» **PROBLEM REQUIREMENTS**
Please write out only the lines from the line with "## CDR2 and the center of CDR3" to the line with "P106->W near target", inclusive, exactly as they stand below, without the pictures.

» **SUPPLIED RECORDS**
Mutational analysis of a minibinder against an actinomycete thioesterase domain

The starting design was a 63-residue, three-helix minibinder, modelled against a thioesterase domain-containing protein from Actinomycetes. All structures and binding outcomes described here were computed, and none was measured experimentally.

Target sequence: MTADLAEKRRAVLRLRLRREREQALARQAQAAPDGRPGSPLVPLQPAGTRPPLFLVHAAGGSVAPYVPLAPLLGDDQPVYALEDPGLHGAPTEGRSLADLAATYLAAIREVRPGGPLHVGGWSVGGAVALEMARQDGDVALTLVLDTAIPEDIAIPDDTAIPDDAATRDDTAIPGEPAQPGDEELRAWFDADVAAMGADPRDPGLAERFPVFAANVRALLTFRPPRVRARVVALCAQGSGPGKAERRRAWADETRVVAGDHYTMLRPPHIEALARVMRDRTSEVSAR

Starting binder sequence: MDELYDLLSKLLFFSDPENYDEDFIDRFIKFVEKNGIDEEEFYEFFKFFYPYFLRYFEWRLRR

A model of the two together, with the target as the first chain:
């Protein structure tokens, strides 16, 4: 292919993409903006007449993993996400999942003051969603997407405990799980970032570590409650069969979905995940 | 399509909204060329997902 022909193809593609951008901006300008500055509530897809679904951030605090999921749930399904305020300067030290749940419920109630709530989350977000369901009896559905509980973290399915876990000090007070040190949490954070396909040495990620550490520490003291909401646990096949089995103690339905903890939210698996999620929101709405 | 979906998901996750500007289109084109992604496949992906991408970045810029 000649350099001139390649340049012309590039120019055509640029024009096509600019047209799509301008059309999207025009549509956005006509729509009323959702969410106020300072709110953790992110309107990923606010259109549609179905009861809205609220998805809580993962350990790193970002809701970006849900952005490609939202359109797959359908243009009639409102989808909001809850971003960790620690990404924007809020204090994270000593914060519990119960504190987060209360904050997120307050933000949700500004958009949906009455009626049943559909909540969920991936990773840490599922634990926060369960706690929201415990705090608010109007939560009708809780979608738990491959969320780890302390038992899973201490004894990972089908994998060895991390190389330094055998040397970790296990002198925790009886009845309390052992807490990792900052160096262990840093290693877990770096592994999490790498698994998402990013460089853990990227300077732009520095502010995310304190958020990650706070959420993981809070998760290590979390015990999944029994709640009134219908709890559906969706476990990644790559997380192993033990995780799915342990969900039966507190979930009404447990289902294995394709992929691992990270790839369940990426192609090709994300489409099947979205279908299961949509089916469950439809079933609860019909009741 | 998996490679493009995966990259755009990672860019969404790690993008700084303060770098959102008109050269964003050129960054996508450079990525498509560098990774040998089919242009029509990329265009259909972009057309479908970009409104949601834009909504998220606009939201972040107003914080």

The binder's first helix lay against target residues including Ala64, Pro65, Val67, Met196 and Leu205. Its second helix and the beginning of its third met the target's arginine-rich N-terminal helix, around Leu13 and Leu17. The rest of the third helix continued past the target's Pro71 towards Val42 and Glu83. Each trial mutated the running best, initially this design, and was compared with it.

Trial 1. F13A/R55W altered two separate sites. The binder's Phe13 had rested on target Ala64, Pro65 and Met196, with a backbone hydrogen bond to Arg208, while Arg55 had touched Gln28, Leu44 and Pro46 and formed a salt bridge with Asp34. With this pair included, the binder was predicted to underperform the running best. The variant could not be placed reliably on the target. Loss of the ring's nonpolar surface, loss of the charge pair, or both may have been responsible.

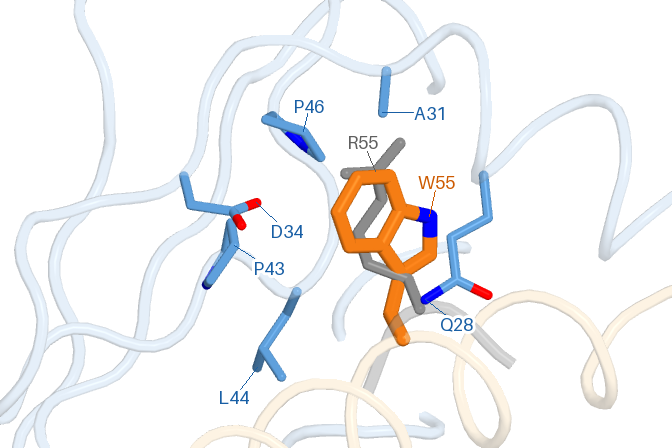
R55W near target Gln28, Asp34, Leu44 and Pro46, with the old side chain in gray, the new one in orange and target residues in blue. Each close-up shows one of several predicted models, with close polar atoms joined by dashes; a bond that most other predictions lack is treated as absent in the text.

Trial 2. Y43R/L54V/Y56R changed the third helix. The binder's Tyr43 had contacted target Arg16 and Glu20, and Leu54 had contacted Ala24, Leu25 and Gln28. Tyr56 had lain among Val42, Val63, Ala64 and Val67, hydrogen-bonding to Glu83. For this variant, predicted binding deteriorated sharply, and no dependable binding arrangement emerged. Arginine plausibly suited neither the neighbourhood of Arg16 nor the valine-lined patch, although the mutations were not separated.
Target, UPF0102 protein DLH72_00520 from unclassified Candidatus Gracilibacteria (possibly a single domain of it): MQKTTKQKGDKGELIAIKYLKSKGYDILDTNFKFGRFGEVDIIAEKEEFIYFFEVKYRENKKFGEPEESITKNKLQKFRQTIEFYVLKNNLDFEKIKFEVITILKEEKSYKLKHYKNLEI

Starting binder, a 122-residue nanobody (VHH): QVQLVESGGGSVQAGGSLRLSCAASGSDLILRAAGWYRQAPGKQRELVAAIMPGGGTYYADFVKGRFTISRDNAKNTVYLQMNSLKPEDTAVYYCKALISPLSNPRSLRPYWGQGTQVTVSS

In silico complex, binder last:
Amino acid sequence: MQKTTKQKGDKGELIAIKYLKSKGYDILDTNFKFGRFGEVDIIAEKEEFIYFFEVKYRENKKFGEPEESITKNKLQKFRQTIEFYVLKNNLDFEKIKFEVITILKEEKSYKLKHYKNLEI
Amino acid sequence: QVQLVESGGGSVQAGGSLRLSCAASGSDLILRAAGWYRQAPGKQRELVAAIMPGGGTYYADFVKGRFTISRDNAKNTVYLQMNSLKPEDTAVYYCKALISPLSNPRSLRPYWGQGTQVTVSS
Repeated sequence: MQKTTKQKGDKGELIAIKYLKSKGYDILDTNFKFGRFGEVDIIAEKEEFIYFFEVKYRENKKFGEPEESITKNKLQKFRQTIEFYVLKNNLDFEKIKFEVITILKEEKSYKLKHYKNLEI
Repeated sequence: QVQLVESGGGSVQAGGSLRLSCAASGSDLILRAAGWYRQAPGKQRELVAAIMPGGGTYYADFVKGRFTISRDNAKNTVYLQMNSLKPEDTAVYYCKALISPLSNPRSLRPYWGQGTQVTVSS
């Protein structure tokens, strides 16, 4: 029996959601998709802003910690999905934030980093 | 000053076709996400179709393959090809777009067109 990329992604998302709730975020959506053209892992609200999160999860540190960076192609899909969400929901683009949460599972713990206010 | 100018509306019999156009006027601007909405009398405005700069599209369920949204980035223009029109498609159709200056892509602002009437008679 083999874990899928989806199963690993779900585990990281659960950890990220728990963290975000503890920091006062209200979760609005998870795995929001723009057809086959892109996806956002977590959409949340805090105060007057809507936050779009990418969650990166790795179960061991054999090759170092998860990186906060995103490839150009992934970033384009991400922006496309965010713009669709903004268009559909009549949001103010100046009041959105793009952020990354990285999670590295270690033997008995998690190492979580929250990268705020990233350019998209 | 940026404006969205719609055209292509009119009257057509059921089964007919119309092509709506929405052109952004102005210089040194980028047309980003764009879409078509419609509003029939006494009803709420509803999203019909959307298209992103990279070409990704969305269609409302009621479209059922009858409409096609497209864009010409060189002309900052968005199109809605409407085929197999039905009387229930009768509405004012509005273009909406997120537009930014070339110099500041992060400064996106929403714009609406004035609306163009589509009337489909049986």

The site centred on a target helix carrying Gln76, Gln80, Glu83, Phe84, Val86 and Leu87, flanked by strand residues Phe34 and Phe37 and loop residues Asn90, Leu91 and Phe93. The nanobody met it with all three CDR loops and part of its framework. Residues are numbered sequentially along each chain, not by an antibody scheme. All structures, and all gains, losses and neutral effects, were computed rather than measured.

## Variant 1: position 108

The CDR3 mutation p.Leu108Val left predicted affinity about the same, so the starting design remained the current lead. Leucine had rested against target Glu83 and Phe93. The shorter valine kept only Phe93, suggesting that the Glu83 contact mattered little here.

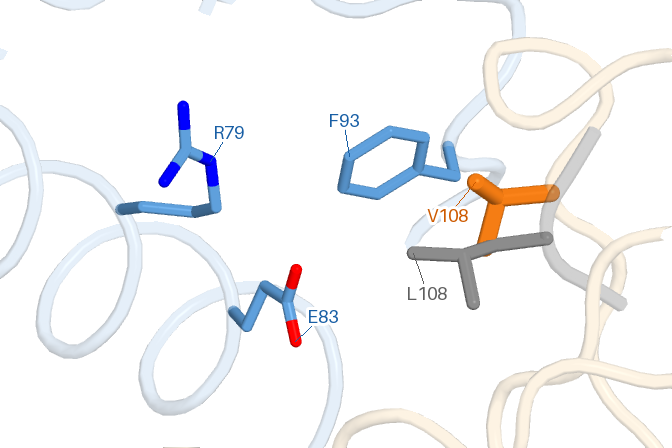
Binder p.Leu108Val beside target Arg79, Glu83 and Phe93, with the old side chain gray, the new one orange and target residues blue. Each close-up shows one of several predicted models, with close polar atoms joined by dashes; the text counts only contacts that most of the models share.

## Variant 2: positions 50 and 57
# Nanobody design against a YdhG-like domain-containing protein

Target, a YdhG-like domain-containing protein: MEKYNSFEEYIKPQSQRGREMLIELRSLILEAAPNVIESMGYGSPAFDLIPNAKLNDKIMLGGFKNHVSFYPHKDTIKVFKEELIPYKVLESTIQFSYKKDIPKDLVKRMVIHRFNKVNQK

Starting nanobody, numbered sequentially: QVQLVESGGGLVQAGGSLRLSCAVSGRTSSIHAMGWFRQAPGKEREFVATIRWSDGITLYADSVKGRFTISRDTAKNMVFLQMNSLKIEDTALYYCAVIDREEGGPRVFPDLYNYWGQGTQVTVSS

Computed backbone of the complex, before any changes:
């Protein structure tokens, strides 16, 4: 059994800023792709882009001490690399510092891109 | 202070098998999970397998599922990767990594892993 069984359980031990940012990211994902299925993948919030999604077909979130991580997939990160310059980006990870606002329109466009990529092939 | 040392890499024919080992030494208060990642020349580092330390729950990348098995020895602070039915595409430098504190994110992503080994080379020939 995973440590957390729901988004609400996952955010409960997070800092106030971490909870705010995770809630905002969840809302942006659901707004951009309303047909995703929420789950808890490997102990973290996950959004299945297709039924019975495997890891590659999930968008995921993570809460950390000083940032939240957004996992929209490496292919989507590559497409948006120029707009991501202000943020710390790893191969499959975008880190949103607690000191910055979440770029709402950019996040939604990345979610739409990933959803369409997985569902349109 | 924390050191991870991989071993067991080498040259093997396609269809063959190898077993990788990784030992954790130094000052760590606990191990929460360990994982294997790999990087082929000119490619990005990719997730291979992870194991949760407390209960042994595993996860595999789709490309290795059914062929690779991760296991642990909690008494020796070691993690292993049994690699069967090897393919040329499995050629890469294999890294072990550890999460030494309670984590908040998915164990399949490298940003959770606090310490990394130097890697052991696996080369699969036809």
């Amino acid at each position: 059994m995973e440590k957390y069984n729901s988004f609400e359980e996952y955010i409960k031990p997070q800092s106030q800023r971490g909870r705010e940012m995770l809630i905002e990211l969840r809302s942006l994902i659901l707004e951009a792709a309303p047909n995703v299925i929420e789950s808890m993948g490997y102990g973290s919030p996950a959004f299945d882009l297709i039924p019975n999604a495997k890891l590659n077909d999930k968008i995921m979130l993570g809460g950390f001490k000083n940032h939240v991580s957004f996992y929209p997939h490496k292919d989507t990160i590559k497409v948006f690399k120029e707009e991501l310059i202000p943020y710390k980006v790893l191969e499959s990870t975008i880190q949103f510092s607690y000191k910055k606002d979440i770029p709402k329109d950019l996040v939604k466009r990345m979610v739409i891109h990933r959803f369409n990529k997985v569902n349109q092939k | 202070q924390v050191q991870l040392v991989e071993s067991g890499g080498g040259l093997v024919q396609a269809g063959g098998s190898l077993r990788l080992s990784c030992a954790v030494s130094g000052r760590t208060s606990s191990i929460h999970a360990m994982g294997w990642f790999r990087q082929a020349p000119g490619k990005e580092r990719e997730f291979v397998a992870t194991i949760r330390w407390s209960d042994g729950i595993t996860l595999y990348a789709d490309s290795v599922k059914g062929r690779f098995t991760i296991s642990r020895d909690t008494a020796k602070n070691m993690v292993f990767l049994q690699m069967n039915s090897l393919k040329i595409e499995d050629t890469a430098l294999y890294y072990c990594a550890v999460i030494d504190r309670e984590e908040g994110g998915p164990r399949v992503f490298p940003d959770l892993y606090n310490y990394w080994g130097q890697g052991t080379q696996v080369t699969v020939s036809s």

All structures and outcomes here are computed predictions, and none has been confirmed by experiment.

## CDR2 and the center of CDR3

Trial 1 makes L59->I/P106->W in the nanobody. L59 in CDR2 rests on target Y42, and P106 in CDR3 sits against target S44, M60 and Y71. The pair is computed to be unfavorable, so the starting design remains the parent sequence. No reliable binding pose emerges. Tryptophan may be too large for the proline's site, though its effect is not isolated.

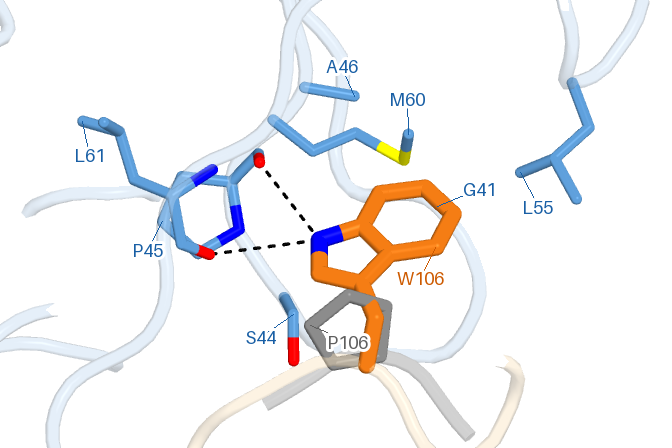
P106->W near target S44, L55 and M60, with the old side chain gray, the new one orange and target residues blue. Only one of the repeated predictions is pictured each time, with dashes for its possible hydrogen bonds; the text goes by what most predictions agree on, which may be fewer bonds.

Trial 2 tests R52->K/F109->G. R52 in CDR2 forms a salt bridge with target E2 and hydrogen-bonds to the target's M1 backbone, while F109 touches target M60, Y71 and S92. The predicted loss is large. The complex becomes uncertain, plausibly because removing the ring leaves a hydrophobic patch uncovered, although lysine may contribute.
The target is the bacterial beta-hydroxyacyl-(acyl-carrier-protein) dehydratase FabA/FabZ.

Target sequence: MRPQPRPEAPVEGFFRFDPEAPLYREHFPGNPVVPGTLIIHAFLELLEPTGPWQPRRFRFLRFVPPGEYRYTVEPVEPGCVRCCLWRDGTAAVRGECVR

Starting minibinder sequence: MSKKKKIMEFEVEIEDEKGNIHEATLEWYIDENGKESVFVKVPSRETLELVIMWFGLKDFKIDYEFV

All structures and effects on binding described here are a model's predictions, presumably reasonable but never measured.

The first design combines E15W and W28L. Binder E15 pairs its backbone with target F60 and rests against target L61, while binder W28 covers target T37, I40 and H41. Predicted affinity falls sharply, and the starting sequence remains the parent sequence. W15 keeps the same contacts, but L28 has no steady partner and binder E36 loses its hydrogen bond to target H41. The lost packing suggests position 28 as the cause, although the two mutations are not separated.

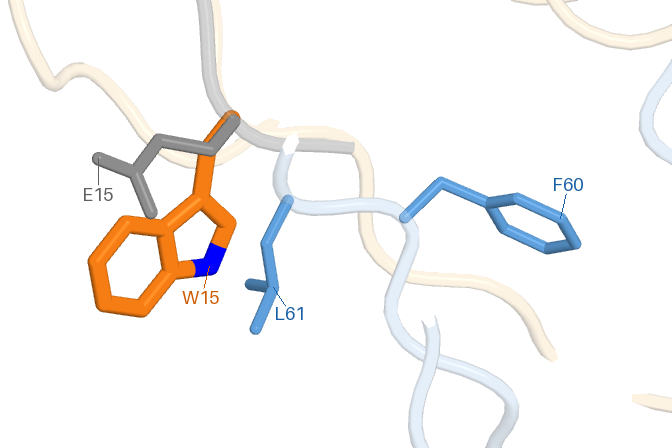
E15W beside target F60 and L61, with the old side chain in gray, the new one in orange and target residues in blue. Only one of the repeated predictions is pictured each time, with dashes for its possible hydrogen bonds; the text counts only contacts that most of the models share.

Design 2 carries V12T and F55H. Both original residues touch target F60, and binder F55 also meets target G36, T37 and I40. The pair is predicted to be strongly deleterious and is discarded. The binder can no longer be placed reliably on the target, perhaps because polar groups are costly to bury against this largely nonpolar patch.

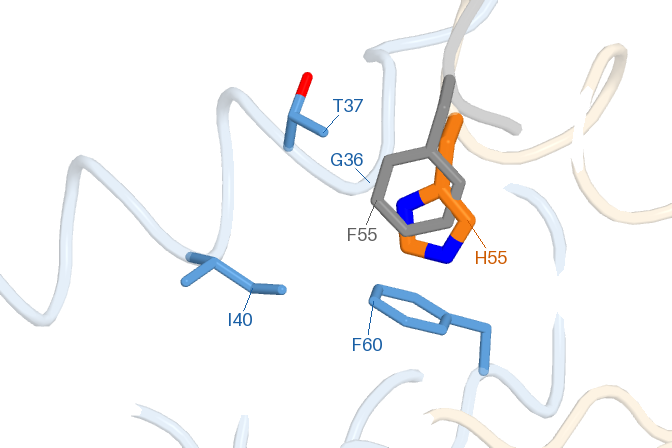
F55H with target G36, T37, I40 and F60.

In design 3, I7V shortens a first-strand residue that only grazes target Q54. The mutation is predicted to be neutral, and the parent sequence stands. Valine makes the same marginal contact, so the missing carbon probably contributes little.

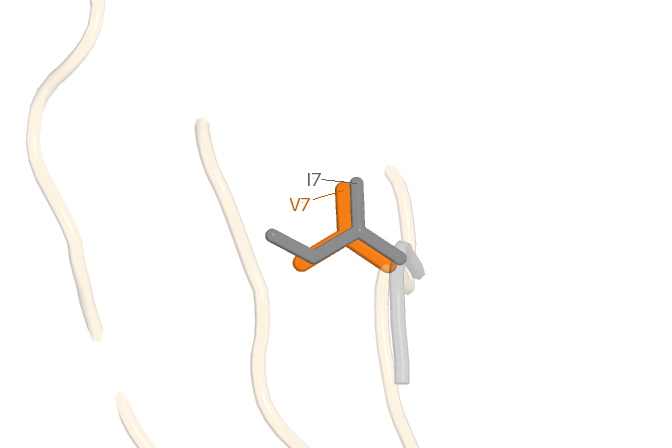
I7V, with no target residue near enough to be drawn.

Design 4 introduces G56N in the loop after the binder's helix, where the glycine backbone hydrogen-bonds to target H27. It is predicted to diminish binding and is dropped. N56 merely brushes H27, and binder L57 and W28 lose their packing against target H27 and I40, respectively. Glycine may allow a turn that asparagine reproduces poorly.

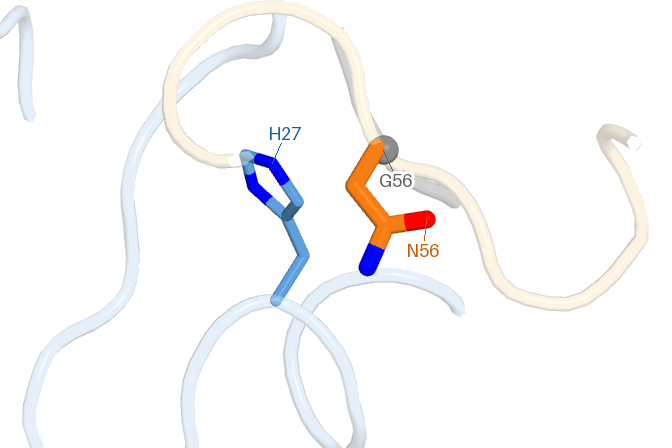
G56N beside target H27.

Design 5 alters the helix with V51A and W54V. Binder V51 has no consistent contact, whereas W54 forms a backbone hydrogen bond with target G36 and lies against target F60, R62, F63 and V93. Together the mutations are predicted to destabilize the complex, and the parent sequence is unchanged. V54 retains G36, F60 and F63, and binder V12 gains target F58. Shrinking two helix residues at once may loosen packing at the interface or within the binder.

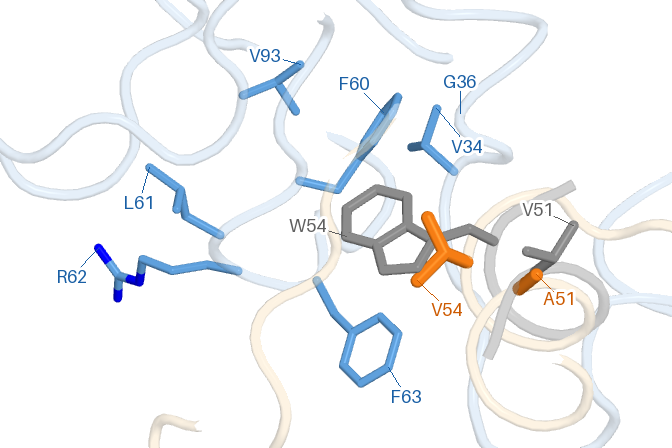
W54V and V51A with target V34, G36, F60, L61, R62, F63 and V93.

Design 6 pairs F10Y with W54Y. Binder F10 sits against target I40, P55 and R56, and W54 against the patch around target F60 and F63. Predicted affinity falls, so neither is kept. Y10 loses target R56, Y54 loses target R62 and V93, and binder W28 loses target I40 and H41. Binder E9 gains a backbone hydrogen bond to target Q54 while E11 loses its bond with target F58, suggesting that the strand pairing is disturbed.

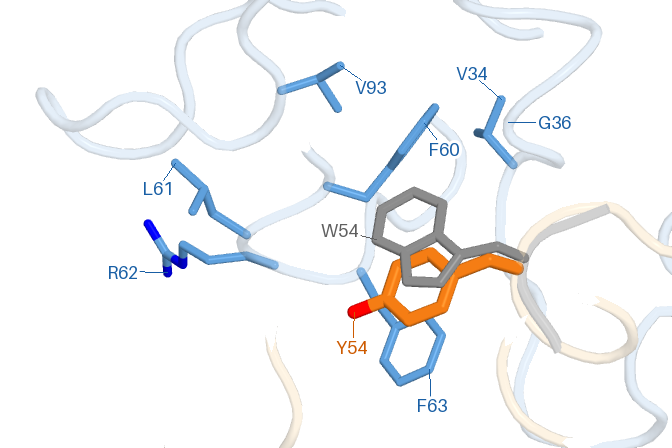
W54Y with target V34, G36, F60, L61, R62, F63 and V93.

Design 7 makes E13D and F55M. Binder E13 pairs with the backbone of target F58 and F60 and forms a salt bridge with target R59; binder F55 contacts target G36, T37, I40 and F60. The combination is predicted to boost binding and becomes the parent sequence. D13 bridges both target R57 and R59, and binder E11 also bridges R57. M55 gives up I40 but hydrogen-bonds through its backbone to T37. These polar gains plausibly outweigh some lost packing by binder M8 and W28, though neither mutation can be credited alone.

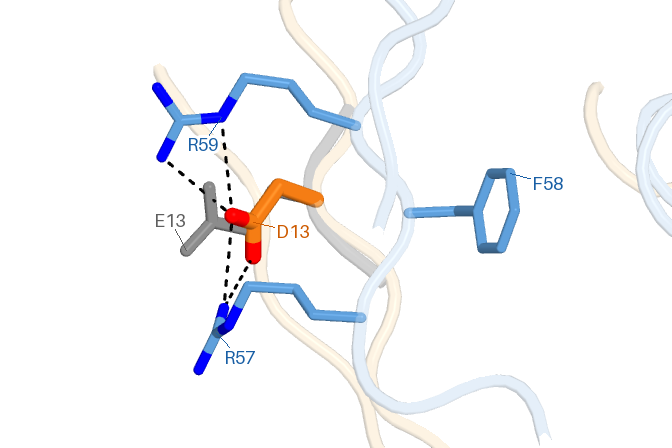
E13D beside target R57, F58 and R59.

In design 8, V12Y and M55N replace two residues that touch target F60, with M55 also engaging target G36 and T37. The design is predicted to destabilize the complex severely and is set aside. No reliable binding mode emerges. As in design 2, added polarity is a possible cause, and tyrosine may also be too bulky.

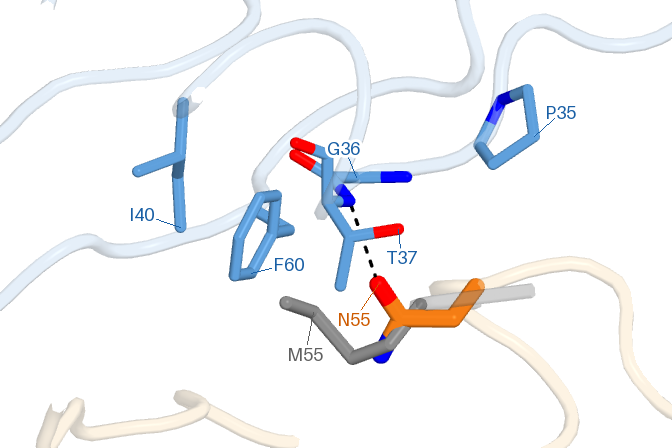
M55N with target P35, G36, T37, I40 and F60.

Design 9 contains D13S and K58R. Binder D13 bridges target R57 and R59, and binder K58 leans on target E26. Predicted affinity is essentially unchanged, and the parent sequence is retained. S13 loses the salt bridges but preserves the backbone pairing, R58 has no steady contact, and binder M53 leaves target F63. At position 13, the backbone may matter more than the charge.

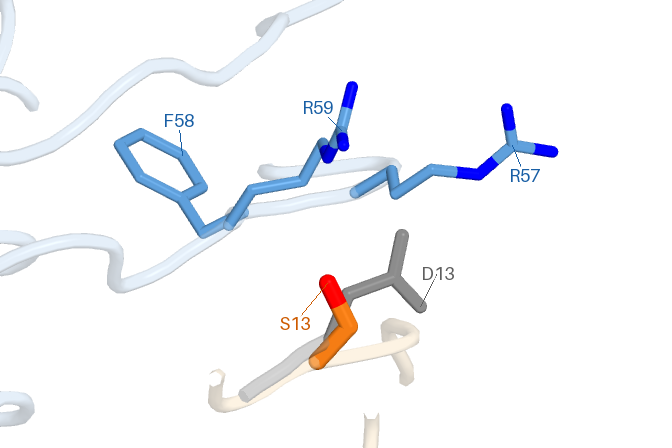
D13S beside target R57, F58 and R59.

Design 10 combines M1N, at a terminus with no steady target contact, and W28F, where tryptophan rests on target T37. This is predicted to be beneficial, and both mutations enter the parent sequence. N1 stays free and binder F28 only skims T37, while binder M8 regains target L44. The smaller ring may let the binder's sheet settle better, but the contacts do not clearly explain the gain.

» **OUTPUT BELOW**
## CDR2 and the center of CDR3

Trial 1 makes L59->I/P106->W in the nanobody. L59 in CDR2 rests on target Y42, and P106 in CDR3 sits against target S44, M60 and Y71. The pair is computed to be unfavorable, so the starting design remains the parent sequence. No reliable binding pose emerges. Tryptophan may be too large for the proline's site, though its effect is not isolated.

P106->W near target S44, L55 and M60, with the old side chain gray, the new one orange and target residues blue. Only one of the repeated predictions is pictured each time, with dashes for its possible hydrogen bonds; the text goes by what most predictions agree on, which may be fewer bonds.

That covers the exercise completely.